**Task goal**
Find every line in the records that holds the string "Lysine". Copy each one.

Dataset records:
*** Block opens ***

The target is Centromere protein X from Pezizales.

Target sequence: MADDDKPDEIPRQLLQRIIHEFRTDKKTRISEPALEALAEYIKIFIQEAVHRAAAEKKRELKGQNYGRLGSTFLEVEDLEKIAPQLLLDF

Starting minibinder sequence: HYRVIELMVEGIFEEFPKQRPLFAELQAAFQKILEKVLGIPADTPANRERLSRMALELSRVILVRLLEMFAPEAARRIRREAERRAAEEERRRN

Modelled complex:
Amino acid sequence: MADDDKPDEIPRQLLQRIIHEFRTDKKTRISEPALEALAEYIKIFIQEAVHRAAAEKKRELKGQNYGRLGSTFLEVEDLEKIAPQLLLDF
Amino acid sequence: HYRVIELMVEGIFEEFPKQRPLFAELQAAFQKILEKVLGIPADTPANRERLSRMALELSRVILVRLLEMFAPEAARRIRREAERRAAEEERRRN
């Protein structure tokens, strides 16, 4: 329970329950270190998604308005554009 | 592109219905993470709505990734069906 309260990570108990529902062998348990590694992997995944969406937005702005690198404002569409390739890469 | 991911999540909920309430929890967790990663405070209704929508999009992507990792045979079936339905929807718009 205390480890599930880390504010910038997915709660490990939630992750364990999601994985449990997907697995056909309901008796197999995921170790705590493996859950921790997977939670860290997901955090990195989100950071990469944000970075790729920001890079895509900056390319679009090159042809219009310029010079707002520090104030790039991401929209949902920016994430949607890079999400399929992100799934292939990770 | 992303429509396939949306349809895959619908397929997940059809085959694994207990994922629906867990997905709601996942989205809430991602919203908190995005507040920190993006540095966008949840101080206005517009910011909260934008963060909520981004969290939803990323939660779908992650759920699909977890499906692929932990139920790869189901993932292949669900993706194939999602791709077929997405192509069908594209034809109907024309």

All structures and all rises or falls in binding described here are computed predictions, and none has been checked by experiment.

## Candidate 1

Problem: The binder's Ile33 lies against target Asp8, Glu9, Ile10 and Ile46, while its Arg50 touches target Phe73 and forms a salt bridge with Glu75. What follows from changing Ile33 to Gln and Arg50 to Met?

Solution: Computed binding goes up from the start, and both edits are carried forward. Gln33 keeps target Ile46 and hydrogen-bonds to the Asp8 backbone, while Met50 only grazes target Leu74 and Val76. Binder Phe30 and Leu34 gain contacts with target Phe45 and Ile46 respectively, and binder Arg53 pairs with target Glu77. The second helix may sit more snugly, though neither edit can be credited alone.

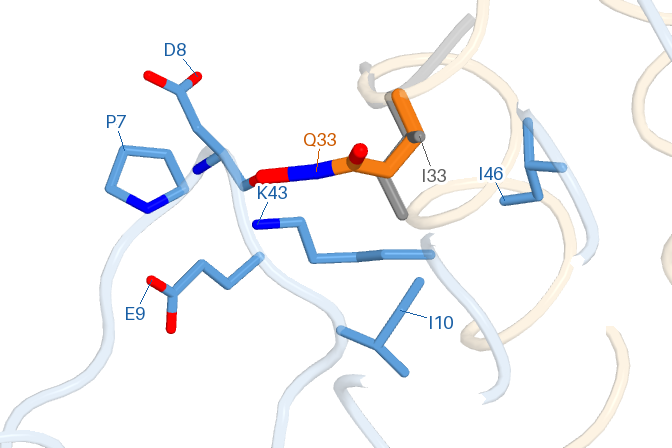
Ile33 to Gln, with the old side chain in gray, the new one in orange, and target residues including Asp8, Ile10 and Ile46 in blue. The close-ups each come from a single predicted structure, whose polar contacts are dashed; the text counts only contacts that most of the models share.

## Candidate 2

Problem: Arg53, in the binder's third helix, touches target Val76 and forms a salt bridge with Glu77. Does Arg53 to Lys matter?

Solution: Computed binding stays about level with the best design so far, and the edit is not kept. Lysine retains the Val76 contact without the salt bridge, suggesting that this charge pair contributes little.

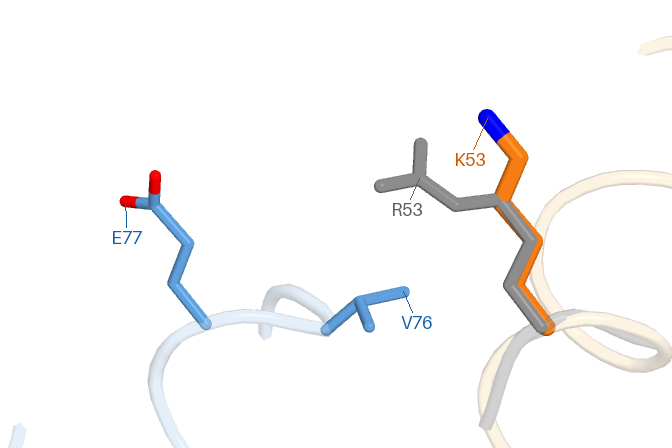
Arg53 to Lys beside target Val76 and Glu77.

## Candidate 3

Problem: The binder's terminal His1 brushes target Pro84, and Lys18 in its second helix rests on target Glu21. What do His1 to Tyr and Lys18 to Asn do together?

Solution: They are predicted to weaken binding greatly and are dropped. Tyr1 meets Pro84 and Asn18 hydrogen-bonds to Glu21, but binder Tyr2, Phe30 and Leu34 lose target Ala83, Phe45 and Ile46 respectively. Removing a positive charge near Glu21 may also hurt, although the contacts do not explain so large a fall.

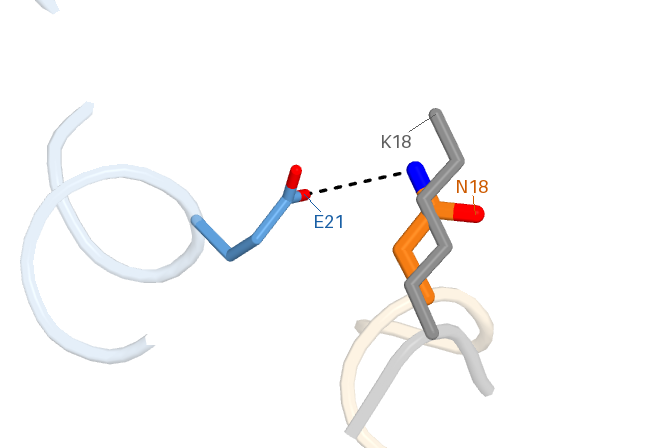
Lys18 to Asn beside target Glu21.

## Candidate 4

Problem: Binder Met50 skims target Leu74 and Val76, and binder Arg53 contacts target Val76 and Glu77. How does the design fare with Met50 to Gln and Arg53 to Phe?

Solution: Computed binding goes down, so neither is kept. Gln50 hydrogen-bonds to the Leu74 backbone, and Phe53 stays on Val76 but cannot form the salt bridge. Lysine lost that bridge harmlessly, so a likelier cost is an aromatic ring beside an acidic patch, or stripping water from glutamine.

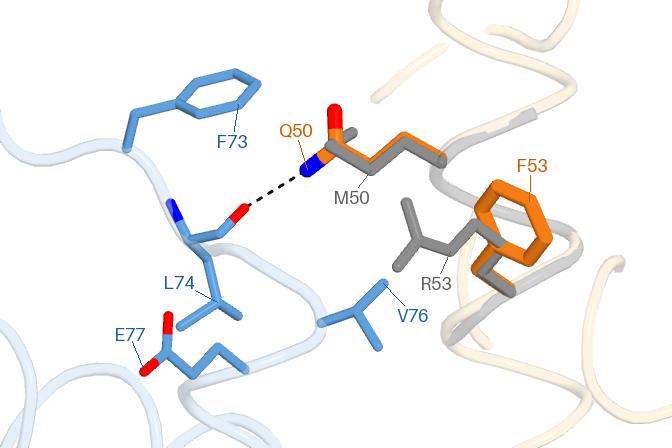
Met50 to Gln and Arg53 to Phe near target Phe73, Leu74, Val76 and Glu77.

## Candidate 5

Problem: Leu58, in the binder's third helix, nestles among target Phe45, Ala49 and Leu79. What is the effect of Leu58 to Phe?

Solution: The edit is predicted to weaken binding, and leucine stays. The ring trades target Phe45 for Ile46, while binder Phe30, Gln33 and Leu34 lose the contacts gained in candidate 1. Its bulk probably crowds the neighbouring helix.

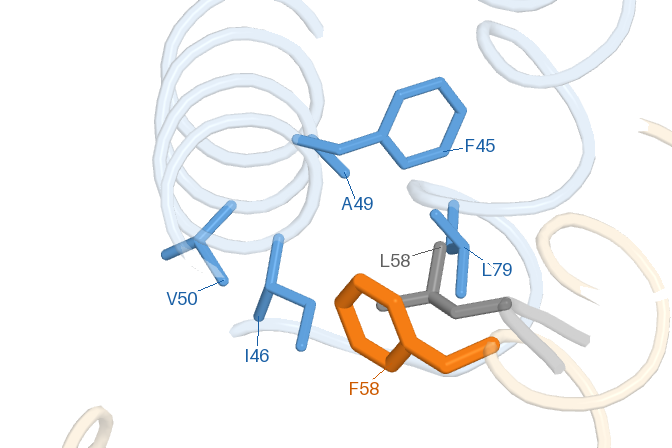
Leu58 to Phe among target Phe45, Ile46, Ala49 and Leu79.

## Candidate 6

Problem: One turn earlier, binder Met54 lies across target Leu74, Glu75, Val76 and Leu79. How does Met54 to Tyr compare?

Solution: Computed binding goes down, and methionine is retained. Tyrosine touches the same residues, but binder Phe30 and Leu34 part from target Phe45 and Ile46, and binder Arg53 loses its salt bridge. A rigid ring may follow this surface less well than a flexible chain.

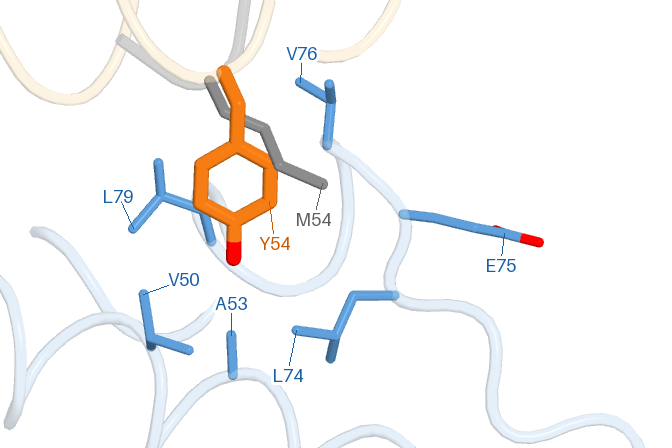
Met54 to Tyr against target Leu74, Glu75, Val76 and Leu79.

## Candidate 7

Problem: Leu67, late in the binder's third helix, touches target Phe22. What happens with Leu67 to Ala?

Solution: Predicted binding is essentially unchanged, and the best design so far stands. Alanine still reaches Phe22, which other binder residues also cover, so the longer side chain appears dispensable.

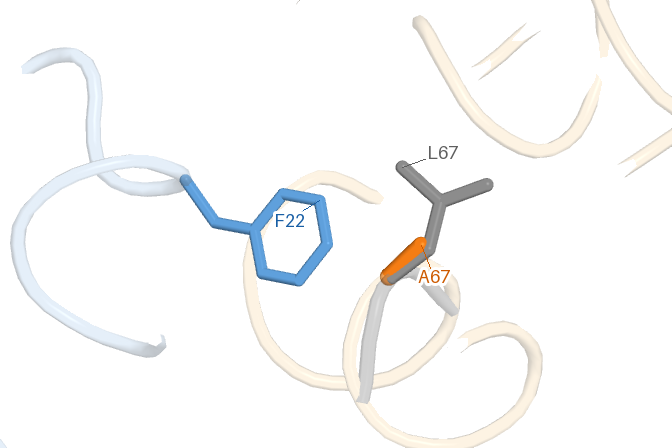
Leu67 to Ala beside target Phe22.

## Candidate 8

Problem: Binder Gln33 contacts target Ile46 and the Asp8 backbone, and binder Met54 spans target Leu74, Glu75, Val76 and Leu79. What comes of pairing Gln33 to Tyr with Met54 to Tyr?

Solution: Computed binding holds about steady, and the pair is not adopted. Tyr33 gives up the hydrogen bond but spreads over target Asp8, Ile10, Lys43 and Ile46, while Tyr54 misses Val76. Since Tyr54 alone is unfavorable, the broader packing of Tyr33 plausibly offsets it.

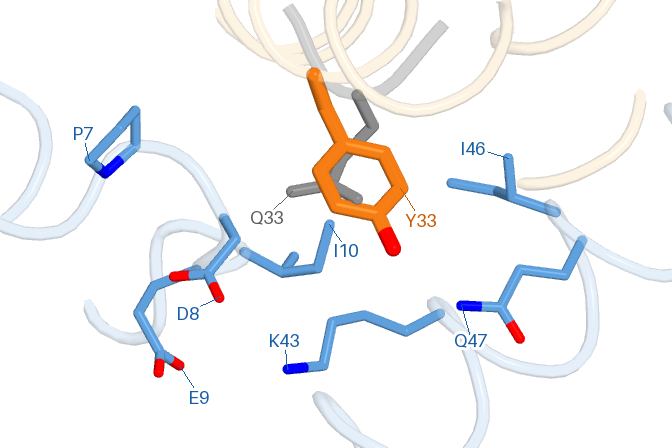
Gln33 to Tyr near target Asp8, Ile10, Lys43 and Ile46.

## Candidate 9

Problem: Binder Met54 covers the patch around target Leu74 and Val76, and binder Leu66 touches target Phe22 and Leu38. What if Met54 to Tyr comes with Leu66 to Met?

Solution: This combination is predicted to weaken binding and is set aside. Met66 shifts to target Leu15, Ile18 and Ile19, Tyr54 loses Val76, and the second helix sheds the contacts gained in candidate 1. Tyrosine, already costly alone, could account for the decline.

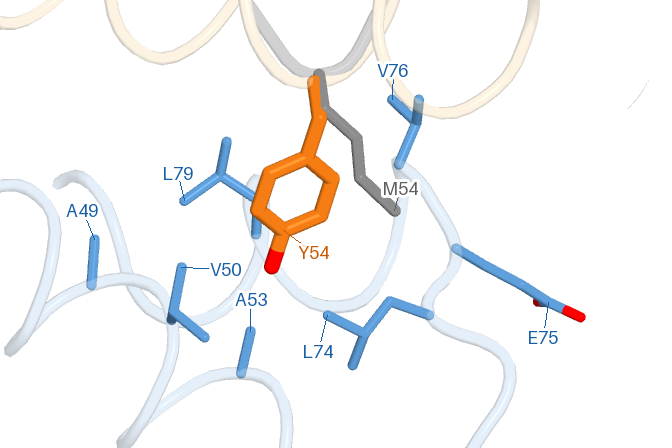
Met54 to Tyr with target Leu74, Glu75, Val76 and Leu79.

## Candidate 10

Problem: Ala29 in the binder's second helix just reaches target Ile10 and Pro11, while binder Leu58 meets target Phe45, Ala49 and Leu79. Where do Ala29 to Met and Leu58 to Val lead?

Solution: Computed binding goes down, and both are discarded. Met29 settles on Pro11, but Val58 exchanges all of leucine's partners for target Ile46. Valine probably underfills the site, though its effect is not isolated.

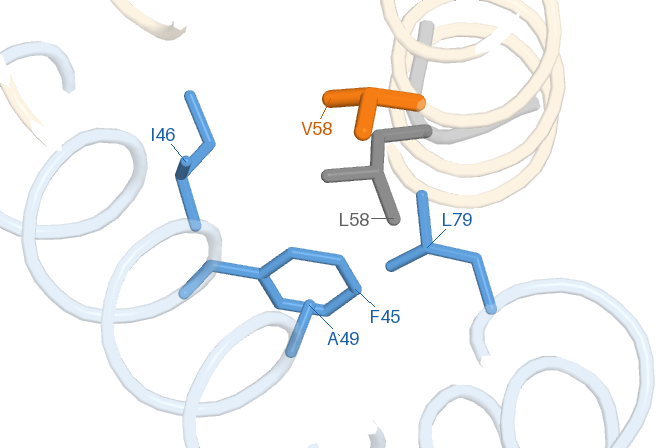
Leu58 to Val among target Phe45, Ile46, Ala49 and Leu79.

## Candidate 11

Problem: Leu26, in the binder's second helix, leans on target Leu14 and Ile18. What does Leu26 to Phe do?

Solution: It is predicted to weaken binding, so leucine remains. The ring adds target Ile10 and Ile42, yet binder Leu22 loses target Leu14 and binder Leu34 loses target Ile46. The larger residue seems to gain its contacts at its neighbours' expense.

*** Block closes ***

**Solution to the exercise**
Solution: Computed binding stays about level with the best design so far, and the edit is not kept. Lysine retains the Val76 contact without the salt bridge, suggesting that this charge pair contributes little.
Solution: Computed binding goes down, so neither is kept. Gln50 hydrogen-bonds to the Leu74 backbone, and Phe53 stays on Val76 but cannot form the salt bridge. Lysine lost that bridge harmlessly, so a likelier cost is an aromatic ring beside an acidic patch, or stripping water from glutamine.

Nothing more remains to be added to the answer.